The paper tackles reward miscalibration in agentic reinforcement learning by showing that outcome-based rewards should punish flawed actions, not reinforce them, and identifies gradient coupling as a key issue where similar samples interfere with training. It proposes training the actor to classify good/bad actions to separate embeddings, with experiments demonstrating effectiveness.

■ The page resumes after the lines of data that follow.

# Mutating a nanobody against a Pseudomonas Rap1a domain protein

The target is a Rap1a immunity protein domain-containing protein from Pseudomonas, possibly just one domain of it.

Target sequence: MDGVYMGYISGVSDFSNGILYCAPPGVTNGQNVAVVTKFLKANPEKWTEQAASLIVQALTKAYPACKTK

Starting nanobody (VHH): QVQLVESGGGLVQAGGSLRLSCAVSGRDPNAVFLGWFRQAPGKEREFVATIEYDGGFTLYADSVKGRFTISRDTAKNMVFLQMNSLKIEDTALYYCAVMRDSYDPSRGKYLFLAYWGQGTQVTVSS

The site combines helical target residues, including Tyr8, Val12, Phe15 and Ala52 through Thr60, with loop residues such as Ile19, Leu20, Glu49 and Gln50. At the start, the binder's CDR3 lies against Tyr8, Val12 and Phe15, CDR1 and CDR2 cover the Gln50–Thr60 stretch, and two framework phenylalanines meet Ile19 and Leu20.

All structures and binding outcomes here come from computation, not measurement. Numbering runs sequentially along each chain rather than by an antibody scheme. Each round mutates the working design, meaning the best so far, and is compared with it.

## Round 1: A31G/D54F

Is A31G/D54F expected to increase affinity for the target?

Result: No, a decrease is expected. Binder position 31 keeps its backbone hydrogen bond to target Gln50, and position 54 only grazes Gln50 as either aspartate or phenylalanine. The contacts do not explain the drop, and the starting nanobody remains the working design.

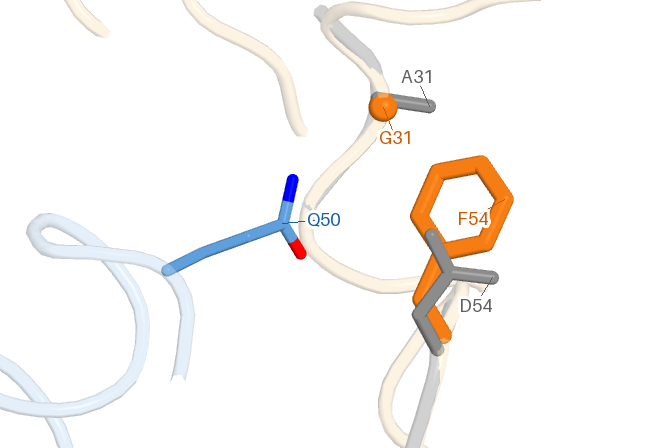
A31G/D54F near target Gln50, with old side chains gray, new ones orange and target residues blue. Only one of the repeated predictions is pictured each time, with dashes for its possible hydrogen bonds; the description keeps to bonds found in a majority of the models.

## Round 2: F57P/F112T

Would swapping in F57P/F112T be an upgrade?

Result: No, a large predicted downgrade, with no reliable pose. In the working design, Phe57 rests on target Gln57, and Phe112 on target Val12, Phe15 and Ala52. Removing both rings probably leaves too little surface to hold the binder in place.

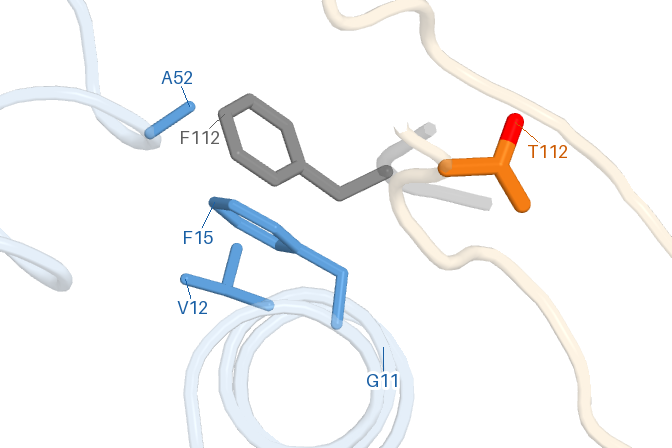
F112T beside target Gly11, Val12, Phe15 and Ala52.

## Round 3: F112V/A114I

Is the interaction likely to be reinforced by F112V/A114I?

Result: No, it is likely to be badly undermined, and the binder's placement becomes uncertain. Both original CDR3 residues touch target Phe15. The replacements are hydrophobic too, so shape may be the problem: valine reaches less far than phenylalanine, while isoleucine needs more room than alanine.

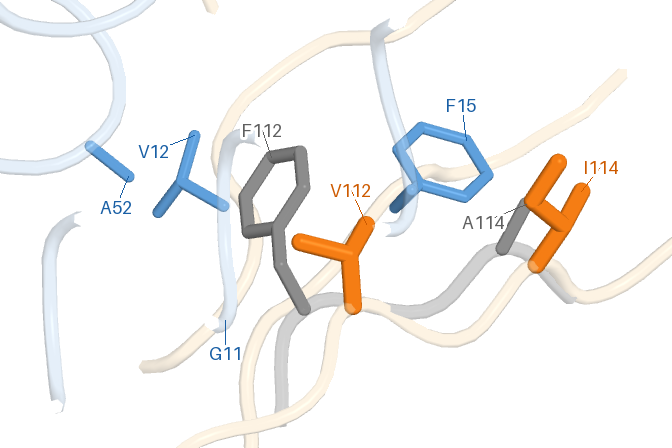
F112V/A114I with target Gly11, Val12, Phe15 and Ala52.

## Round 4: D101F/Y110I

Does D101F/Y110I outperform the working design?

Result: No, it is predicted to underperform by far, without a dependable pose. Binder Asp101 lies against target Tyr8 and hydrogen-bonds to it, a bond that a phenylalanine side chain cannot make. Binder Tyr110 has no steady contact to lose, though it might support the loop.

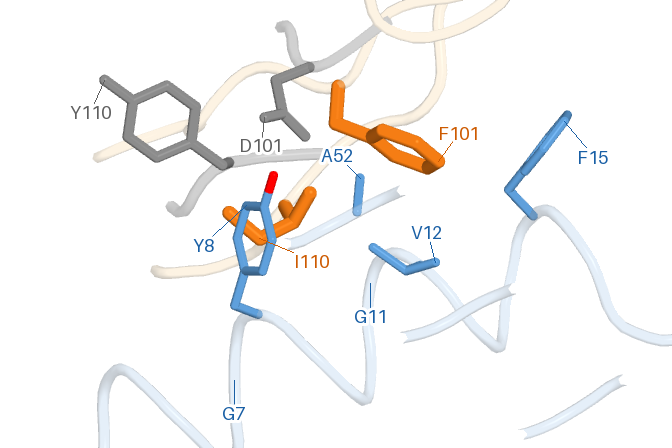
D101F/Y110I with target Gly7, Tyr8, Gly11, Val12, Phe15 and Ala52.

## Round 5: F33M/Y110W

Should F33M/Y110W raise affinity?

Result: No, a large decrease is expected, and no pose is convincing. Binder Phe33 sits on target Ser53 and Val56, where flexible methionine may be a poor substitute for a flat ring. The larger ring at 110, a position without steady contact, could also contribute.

Building autonomous agents capable of solving long-horizon, real-world tasks has garnered significant research interest. But outcome based rewards may cause reward miscalibration which means it might mistakenly allocate positive reward to flawed middle steps which is regarded as the key reason making the bad actions being reinforced during training. However we reveal that outcome based reward ensures expected negative advantage for those flawed middle steps, which means the flawed actions should be punished during training. Even accounting for the ``squeezing effect", the probability mass of good actions should increase and the actor should gradually get rid of harmful actions. This shows that flawed actions should be punished during training. We further identify gradient coupling between similar samples as a key issue in agentic RL, the input prompt is extremely similar and the output action space is limited, therefore during training, gradients from well-performing samples can inadvertently strengthen suboptimal or incorrect actions due to similar input observation and output actions. We show that with gradient coupling, some flawed actions might be enhanced. To address this, we propose training the actor to classify good or bad actions to separate the embedding of good/bad actions and alleviate the gradient interference, extensive experiments shows its effectiveness.